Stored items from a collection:

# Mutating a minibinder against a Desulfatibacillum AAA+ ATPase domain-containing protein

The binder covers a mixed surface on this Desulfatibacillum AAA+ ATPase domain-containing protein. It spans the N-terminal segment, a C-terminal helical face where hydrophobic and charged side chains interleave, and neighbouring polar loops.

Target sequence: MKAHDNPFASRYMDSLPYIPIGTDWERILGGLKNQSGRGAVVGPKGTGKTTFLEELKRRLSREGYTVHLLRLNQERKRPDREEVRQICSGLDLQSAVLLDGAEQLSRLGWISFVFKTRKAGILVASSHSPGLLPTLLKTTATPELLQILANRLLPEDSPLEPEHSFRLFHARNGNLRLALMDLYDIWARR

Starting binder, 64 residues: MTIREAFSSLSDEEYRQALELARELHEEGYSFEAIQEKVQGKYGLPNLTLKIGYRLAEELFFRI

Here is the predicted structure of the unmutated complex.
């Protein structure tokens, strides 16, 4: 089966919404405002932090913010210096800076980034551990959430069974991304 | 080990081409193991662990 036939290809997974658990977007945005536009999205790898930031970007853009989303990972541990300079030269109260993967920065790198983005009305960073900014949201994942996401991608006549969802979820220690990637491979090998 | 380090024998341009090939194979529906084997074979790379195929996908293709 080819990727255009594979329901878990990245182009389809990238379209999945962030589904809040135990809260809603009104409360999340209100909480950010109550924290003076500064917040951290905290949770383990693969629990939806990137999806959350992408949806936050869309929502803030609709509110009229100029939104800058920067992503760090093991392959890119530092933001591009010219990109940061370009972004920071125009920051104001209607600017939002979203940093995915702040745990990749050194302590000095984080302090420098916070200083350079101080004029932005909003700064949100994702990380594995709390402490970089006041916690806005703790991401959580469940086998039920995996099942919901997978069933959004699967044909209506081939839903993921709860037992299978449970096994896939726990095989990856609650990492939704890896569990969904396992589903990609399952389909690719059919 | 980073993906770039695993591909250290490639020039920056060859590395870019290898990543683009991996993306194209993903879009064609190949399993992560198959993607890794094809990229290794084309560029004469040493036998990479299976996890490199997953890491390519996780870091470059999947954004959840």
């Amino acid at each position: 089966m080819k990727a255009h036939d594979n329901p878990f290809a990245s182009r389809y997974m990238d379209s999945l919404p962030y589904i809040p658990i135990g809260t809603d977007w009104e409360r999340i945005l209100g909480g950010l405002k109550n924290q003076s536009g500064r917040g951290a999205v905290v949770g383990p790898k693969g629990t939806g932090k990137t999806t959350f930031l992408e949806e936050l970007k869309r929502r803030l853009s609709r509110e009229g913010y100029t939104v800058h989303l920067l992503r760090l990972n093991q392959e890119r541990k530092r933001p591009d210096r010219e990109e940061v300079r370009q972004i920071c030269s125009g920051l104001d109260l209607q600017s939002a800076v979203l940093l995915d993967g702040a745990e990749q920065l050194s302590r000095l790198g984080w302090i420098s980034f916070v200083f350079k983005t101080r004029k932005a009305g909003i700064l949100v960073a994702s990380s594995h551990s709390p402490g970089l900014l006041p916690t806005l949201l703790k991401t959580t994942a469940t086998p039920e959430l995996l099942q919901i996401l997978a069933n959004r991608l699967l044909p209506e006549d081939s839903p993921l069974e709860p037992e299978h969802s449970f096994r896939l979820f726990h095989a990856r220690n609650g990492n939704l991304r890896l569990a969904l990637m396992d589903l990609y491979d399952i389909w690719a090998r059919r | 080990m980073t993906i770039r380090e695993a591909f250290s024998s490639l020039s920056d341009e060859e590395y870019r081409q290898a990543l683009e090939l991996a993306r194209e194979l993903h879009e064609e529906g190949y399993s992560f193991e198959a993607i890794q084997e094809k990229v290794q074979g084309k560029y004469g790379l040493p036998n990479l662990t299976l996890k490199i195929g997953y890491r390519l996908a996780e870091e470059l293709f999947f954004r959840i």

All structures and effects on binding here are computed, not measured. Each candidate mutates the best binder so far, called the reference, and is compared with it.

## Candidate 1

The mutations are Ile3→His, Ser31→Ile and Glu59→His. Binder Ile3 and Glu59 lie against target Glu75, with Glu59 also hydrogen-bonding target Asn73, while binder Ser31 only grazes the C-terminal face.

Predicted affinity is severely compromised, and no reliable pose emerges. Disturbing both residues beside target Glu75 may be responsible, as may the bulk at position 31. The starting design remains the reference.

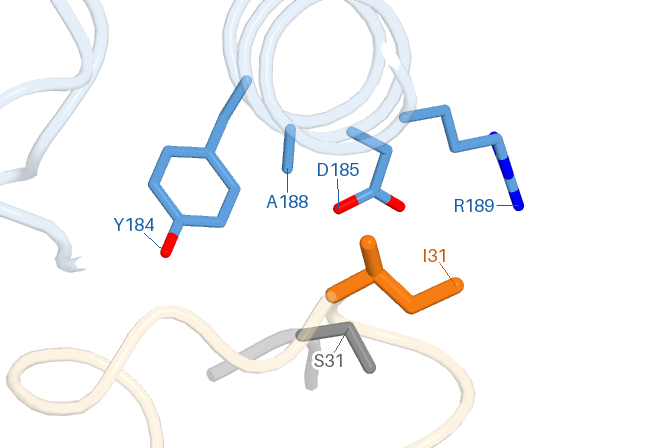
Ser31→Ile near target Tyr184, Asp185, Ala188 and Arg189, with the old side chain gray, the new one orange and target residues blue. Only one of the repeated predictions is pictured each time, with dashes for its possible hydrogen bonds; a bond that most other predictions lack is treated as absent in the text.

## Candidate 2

> [Exercise instructions]:
The records above are to be restated exactly, without their pictures.

> [Answer to this problem]:
# Mutating a minibinder against a Desulfatibacillum AAA+ ATPase domain-containing protein

The binder covers a mixed surface on this Desulfatibacillum AAA+ ATPase domain-containing protein. It spans the N-terminal segment, a C-terminal helical face where hydrophobic and charged side chains interleave, and neighbouring polar loops.

Target sequence: MKAHDNPFASRYMDSLPYIPIGTDWERILGGLKNQSGRGAVVGPKGTGKTTFLEELKRRLSREGYTVHLLRLNQERKRPDREEVRQICSGLDLQSAVLLDGAEQLSRLGWISFVFKTRKAGILVASSHSPGLLPTLLKTTATPELLQILANRLLPEDSPLEPEHSFRLFHARNGNLRLALMDLYDIWARR

Starting binder, 64 residues: MTIREAFSSLSDEEYRQALELARELHEEGYSFEAIQEKVQGKYGLPNLTLKIGYRLAEELFFRI

Here is the predicted structure of the unmutated complex.
């Protein structure tokens, strides 16, 4: 089966919404405002932090913010210096800076980034551990959430069974991304 | 080990081409193991662990 036939290809997974658990977007945005536009999205790898930031970007853009989303990972541990300079030269109260993967920065790198983005009305960073900014949201994942996401991608006549969802979820220690990637491979090998 | 380090024998341009090939194979529906084997074979790379195929996908293709 080819990727255009594979329901878990990245182009389809990238379209999945962030589904809040135990809260809603009104409360999340209100909480950010109550924290003076500064917040951290905290949770383990693969629990939806990137999806959350992408949806936050869309929502803030609709509110009229100029939104800058920067992503760090093991392959890119530092933001591009010219990109940061370009972004920071125009920051104001209607600017939002979203940093995915702040745990990749050194302590000095984080302090420098916070200083350079101080004029932005909003700064949100994702990380594995709390402490970089006041916690806005703790991401959580469940086998039920995996099942919901997978069933959004699967044909209506081939839903993921709860037992299978449970096994896939726990095989990856609650990492939704890896569990969904396992589903990609399952389909690719059919 | 980073993906770039695993591909250290490639020039920056060859590395870019290898990543683009991996993306194209993903879009064609190949399993992560198959993607890794094809990229290794084309560029004469040493036998990479299976996890490199997953890491390519996780870091470059999947954004959840």
């Amino acid at each position: 089966m080819k990727a255009h036939d594979n329901p878990f290809a990245s182009r389809y997974m990238d379209s999945l919404p962030y589904i809040p658990i135990g809260t809603d977007w009104e409360r999340i945005l209100g909480g950010l405002k109550n924290q003076s536009g500064r917040g951290a999205v905290v949770g383990p790898k693969g629990t939806g932090k990137t999806t959350f930031l992408e949806e936050l970007k869309r929502r803030l853009s609709r509110e009229g913010y100029t939104v800058h989303l920067l992503r760090l990972n093991q392959e890119r541990k530092r933001p591009d210096r010219e990109e940061v300079r370009q972004i920071c030269s125009g920051l104001d109260l209607q600017s939002a800076v979203l940093l995915d993967g702040a745990e990749q920065l050194s302590r000095l790198g984080w302090i420098s980034f916070v200083f350079k983005t101080r004029k932005a009305g909003i700064l949100v960073a994702s990380s594995h551990s709390p402490g970089l900014l006041p916690t806005l949201l703790k991401t959580t994942a469940t086998p039920e959430l995996l099942q919901i996401l997978a069933n959004r991608l699967l044909p209506e006549d081939s839903p993921l069974e709860p037992e299978h969802s449970f096994r896939l979820f726990h095989a990856r220690n609650g990492n939704l991304r890896l569990a969904l990637m396992d589903l990609y491979d399952i389909w690719a090998r059919r | 080990m980073t993906i770039r380090e695993a591909f250290s024998s490639l020039s920056d341009e060859e590395y870019r081409q290898a990543l683009e090939l991996a993306r194209e194979l993903h879009e064609e529906g190949y399993s992560f193991e198959a993607i890794q084997e094809k990229v290794q074979g084309k560029y004469g790379l040493p036998n990479l662990t299976l996890k490199i195929g997953y890491r390519l996908a996780e870091e470059l293709f999947f954004r959840i």

All structures and effects on binding here are computed, not measured. Each candidate mutates the best binder so far, called the reference, and is compared with it.

## Candidate 1

The mutations are Ile3→His, Ser31→Ile and Glu59→His. Binder Ile3 and Glu59 lie against target Glu75, with Glu59 also hydrogen-bonding target Asn73, while binder Ser31 only grazes the C-terminal face.

Predicted affinity is severely compromised, and no reliable pose emerges. Disturbing both residues beside target Glu75 may be responsible, as may the bulk at position 31. The starting design remains the reference.

Ser31→Ile near target Tyr184, Asp185, Ala188 and Arg189, with the old side chain gray, the new one orange and target residues blue. Only one of the repeated predictions is pictured each time, with dashes for its possible hydrogen bonds; a bond that most other predictions lack is treated as absent in the text.

## Candidate 2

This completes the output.